他心中警铃大作。
这个何雨柱,今天转性了?
不过,看到那瓶卖相不俗的“好酒”,再想到自己现在正处于风口浪尖,确实需要一个台阶来缓和与何雨柱的关系,重塑自己在院里的威信。
他沉着脸,故作姿态地接过了酒瓶。
“进来吧。”
声音依旧威严,但态度明显松动了。
何雨柱顺势进了屋。
桌上摆着一碟花生米,一盘咸菜疙瘩。
易中海将酒瓶打开,一股浓郁的酒香瞬间弥漫开来。他抽动了一下鼻子,紧绷的脸上露出了一丝满意的神色。
“算你小子有心了。”
他给何雨柱和自己各倒了一杯。
酒过三巡。
何雨柱不断用“感谢”和“求教”的话术,变着法地给易中海戴高帽。
“一大爷,说真的,这院里要是没您坐镇,早就乱成一锅粥了。您看问题就是比我们这些小年轻透彻。”
“来,我再敬您一杯,以后还得请您多指点。”
易中海平日里最好为人师,就爱享受这种被人仰望、被人请教的感觉。
他被何雨柱几句恰到好处的吹捧捧得飘飘然,加上那“烈酒”的后劲开始上涌,脸颊泛红,话也渐渐多了起来。

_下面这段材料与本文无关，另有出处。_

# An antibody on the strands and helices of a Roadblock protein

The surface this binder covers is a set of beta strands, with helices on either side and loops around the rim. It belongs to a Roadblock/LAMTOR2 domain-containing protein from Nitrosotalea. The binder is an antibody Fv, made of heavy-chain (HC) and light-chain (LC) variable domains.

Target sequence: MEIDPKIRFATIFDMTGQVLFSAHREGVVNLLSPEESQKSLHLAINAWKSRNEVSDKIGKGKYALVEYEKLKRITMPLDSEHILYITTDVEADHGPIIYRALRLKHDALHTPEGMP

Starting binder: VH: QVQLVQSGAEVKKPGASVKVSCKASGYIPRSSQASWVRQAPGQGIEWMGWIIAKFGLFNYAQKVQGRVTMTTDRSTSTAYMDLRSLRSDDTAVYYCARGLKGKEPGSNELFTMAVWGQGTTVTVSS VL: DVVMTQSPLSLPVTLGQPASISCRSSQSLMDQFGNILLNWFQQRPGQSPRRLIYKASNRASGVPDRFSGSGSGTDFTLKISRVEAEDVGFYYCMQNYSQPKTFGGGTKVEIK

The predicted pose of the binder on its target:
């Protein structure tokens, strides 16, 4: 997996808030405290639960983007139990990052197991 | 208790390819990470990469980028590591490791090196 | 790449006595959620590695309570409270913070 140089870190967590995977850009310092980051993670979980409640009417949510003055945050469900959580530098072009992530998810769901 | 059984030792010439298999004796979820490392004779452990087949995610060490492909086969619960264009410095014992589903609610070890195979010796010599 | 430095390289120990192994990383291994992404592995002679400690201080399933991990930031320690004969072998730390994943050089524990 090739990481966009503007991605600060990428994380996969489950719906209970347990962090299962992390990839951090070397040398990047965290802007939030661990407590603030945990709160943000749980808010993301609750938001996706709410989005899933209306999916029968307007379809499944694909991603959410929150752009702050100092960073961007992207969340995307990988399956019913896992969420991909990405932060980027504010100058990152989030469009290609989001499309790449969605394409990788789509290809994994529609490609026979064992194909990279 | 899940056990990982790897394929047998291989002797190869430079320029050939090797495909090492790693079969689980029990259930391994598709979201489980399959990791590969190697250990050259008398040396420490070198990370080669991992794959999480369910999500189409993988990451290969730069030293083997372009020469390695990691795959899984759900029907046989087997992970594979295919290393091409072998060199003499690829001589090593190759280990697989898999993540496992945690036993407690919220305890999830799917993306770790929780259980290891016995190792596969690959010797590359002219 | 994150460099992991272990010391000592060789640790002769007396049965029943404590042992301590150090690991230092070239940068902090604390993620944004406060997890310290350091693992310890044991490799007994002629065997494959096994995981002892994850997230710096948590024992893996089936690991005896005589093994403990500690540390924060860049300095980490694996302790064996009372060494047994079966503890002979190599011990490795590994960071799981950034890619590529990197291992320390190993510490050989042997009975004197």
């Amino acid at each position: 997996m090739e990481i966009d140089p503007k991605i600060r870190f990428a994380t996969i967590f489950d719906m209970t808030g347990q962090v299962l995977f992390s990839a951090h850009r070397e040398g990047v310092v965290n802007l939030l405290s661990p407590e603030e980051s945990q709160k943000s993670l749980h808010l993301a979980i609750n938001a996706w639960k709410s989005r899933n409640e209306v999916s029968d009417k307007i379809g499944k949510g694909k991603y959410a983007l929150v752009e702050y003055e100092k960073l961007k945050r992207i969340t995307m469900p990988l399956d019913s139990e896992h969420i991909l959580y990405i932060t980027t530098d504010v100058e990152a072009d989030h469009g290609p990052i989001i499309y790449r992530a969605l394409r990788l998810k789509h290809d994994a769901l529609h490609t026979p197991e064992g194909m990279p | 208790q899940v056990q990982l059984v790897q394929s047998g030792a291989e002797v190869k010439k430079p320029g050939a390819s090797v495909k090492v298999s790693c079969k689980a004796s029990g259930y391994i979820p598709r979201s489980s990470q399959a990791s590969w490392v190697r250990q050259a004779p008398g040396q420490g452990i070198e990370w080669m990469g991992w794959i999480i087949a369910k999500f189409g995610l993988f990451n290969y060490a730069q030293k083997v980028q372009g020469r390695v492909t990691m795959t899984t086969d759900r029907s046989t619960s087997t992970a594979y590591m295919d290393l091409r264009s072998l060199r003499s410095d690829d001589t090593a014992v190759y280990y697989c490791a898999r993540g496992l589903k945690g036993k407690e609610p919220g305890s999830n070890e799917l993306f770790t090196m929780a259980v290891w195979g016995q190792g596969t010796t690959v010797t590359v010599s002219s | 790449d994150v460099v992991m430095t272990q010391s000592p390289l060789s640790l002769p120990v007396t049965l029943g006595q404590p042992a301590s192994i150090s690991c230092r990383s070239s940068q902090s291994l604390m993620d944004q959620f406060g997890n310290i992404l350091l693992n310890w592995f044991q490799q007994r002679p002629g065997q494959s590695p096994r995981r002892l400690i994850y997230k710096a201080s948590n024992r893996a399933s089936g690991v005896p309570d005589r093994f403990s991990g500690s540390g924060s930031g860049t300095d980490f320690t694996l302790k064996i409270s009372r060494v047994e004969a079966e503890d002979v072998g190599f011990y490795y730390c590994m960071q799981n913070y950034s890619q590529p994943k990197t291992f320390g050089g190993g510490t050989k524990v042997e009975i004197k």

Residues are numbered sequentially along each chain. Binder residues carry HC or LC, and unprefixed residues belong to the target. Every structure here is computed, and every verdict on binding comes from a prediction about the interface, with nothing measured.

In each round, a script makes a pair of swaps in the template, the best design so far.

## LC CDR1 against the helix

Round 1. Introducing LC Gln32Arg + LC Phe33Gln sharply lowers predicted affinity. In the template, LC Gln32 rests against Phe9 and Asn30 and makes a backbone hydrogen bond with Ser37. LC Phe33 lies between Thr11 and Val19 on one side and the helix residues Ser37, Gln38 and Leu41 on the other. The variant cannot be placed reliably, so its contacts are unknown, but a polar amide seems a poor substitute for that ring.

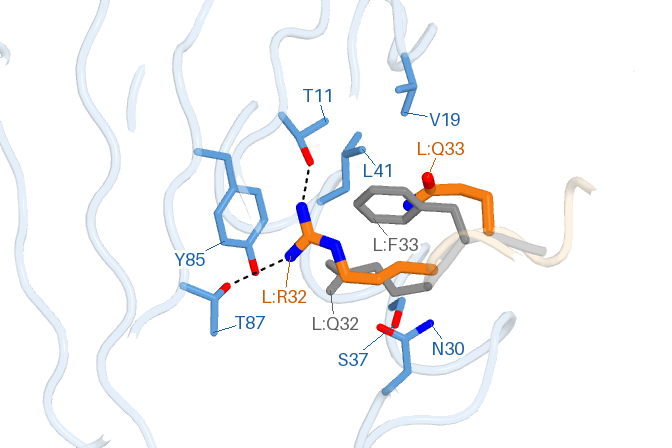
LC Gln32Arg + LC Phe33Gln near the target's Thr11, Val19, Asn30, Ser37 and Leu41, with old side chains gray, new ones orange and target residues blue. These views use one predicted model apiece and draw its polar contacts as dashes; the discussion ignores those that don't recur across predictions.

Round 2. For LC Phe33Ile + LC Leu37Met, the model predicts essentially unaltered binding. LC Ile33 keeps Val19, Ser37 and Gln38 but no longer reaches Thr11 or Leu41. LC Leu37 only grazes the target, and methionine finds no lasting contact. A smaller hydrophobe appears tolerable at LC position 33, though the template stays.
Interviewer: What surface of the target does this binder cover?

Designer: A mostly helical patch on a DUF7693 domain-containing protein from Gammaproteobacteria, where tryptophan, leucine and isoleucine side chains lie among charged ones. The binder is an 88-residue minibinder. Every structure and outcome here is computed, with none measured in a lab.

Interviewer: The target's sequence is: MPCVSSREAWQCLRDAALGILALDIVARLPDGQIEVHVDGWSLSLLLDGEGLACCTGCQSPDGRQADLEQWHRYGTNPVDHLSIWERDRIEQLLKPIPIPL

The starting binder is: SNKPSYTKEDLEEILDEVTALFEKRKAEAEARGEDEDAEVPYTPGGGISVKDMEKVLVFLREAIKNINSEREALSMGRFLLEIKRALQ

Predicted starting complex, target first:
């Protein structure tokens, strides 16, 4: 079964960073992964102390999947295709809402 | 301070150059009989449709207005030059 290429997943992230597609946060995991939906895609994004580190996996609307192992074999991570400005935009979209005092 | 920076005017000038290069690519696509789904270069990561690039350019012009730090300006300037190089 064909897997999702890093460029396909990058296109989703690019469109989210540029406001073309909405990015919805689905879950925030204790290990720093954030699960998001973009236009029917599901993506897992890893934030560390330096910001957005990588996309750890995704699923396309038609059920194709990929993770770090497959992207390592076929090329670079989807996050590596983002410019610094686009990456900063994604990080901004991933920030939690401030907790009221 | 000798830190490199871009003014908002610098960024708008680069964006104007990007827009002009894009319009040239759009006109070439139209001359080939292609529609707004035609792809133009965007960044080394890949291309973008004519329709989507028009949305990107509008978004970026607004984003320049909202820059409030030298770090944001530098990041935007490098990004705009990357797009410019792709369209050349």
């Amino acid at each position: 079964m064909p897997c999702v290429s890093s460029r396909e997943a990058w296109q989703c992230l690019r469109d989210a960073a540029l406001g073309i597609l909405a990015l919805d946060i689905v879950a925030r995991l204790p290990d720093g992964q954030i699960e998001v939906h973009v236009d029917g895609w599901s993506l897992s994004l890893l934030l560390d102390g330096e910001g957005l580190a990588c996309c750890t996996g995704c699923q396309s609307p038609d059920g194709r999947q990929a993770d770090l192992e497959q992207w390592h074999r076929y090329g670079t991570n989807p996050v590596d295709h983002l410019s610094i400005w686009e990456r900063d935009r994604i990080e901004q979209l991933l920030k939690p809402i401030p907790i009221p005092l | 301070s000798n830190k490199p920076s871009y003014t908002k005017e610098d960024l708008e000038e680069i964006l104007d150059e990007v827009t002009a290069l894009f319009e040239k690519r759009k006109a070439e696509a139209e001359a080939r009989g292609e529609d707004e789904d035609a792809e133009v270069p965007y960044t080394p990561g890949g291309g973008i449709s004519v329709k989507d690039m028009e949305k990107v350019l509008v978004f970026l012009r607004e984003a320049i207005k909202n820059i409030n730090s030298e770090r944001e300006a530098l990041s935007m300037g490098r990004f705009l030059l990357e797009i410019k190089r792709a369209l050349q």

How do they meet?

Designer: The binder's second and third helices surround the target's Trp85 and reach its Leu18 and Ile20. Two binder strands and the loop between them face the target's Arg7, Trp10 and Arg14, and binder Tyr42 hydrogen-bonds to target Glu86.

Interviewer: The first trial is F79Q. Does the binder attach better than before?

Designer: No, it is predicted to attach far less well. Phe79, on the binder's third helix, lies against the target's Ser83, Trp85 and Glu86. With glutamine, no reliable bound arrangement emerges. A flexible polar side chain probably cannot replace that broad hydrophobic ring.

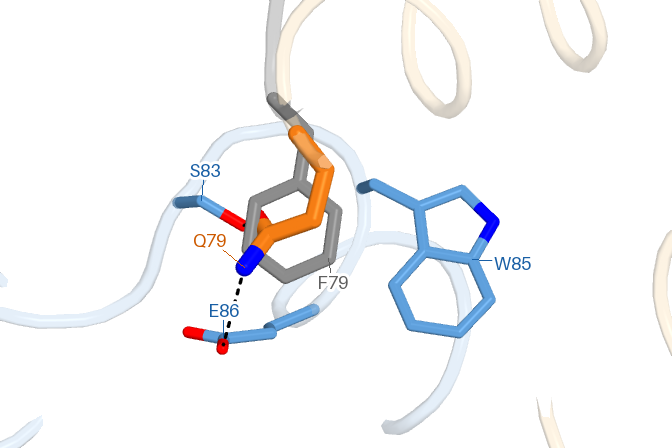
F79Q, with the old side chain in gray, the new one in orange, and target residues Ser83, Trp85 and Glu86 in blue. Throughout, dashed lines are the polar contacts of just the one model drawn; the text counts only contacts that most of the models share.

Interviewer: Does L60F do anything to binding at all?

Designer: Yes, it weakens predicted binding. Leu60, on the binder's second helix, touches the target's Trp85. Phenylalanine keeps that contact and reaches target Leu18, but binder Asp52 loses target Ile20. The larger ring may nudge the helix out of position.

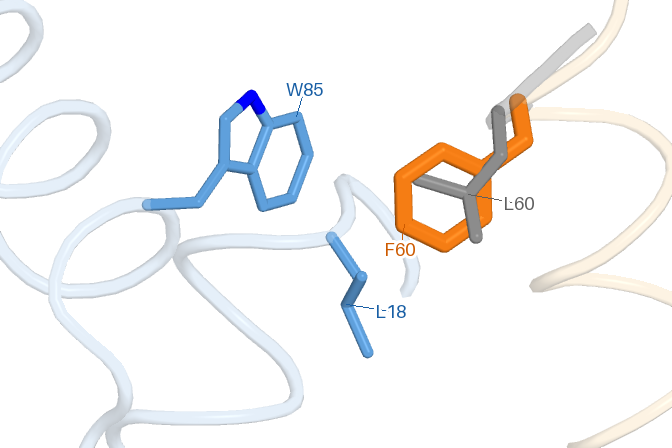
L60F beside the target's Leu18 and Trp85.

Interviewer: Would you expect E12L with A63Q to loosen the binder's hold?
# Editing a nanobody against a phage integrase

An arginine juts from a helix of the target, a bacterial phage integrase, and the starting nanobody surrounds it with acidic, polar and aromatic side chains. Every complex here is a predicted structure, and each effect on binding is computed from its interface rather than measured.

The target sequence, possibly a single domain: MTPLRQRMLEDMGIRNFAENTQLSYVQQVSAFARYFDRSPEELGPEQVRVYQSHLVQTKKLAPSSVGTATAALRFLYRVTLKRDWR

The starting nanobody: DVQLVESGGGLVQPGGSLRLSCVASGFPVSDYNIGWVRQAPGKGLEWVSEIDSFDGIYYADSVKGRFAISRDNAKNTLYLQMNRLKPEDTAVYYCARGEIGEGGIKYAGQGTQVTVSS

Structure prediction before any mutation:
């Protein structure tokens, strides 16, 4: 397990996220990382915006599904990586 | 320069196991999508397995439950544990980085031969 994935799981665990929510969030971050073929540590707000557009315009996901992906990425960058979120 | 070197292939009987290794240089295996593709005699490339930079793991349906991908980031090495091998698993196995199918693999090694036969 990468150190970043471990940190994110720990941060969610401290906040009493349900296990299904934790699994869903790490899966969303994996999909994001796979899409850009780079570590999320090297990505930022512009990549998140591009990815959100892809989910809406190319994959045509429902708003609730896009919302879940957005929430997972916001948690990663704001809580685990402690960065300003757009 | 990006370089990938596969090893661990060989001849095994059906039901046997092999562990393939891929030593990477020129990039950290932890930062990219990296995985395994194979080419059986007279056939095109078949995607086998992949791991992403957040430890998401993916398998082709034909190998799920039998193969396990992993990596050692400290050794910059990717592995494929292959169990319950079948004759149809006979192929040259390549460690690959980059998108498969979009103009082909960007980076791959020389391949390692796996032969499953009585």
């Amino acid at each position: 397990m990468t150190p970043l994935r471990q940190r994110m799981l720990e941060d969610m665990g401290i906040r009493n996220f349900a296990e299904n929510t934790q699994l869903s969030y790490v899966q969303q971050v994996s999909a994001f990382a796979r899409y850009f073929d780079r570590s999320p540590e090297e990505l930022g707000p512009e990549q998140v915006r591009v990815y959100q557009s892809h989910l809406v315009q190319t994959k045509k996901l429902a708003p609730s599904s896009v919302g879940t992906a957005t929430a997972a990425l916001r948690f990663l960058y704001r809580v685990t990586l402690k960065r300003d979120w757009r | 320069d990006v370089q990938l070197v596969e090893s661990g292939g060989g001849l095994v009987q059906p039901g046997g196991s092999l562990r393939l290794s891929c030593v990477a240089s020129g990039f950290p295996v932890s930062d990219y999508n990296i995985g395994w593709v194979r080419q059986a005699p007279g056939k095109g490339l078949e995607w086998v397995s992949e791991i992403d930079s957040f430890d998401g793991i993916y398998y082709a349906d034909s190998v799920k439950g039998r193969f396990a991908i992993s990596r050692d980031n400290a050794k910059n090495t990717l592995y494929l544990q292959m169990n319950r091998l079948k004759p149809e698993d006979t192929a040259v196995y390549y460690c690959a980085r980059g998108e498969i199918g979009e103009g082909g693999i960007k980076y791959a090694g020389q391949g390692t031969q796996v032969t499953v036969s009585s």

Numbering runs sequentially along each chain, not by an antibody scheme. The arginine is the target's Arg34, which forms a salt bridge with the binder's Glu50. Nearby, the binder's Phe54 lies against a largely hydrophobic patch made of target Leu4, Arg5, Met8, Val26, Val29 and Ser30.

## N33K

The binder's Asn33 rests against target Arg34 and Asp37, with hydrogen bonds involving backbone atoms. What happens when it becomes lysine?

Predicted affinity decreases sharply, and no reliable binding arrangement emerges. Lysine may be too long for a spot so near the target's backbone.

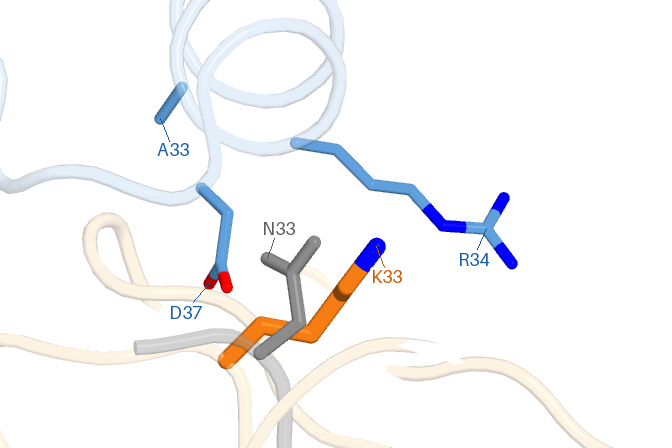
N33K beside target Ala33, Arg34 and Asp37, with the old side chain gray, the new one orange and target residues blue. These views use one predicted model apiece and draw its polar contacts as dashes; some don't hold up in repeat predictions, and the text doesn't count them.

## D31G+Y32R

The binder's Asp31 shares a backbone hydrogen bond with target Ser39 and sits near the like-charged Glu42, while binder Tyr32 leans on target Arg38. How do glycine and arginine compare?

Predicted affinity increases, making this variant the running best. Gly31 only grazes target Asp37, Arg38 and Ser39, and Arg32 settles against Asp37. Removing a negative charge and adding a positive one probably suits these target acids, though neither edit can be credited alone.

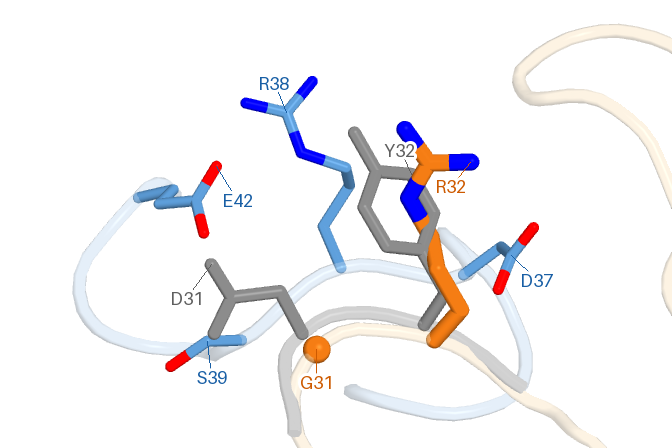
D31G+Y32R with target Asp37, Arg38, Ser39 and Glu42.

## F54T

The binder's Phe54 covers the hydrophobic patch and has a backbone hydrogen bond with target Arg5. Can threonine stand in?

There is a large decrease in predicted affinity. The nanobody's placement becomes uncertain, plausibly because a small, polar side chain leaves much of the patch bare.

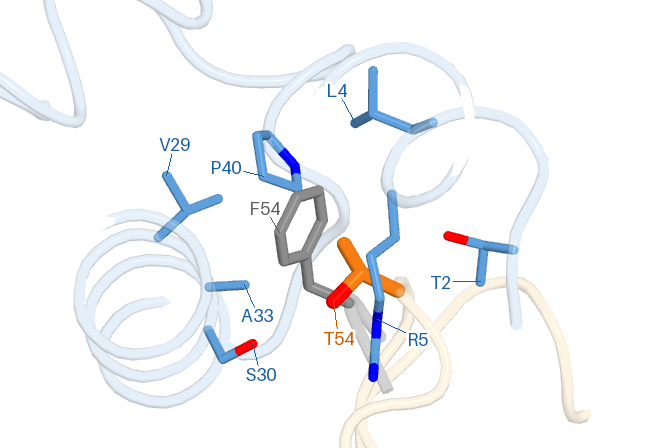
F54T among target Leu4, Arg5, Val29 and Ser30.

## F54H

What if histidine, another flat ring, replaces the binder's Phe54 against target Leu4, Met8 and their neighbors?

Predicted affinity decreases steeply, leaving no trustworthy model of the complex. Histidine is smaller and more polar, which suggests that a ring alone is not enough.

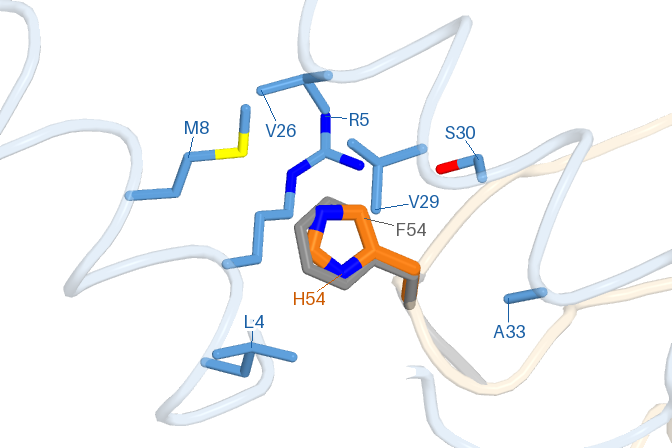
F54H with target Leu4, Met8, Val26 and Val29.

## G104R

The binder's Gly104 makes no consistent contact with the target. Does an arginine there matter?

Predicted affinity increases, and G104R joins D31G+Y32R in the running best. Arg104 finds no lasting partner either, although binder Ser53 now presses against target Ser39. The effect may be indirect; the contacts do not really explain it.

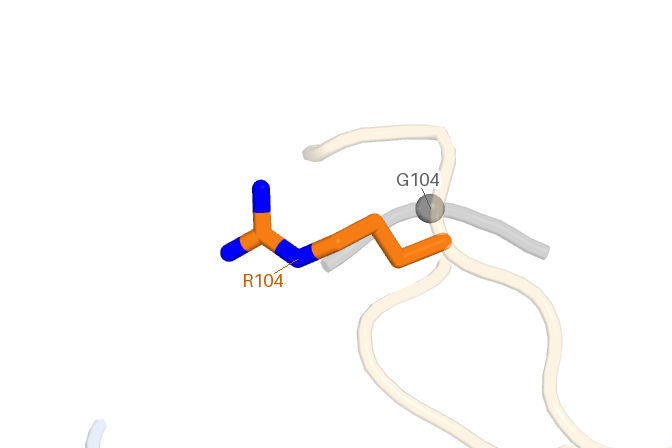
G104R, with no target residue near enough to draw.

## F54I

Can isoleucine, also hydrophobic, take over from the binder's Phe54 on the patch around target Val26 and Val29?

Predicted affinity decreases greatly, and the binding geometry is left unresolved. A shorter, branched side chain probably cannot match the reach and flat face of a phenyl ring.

从院里的人事纠纷,到厂里的技术革新,他端着长者的架子,口若悬河,唾沫横飞。
何雨柱只是微笑着,不住地点头,时不时地给他添酒,眼神却冷静得可怕。
时机差不多了。
就在易中海颤巍巍地站起身,准备去墙角的暖水瓶那儿添点热茶时,何雨柱假装伸了个懒腰,胳膊顺势一摆。
啪嚓!
他面前的空酒瓶被“不小心”碰倒,摔在水泥地上,碎成了几大块。
“哎呀!对不住,一大爷,我这手劲儿没收住!”
何雨柱立刻满脸惊慌地站起来,嘴里忙不迭地道歉,弯下腰就要去捡地上的碎片。
易中海也被这声响吓了一跳,醉眼惺忪地骂了一句“毛手毛脚”,也跟着弯下腰,伸手去拿墙角的抹布和那个还没碎掉的酒瓶瓶身。
就是现在!
就在两人同时弯腰,视线都被地上的碎片吸引的瞬间,何雨柱的身体以一个极其隐蔽的角度,靠近了易中海床头那个老旧的木制床头柜。
他的左手指尖,如同被施加了无形的魔法。
无声无息地,碰触到了床头柜侧面一个不起眼的暗锁扣。
那锁扣的造型十分老旧,颜色和木纹几乎融为一体,藏得极其隐秘。
在普通人眼里,那里就是一块平平无奇的木板。
但此刻,在“神级开锁术”的催动下,何雨柱的脑海中,仿佛瞬间投射出了锁芯内部那复杂而精巧的结构。
每一根弹簧的力度,每一个销钉的位置,都清晰得如同掌上观纹。
他的指尖没有丝毫犹豫,仅仅是依靠肌肉记忆般的本能,轻轻一拨,一捻,一顶。
动作行云流水,没有发出一丁点多余的声响。
咔哒。
一声比蚊蚋振翅还要轻微的响动,在酒瓶碎裂的余音和易中海的嘟囔声中,被完美地掩盖了过去。
那个藏着老狐狸所有秘密的暗格,被悄无声息地打开了一道缝隙。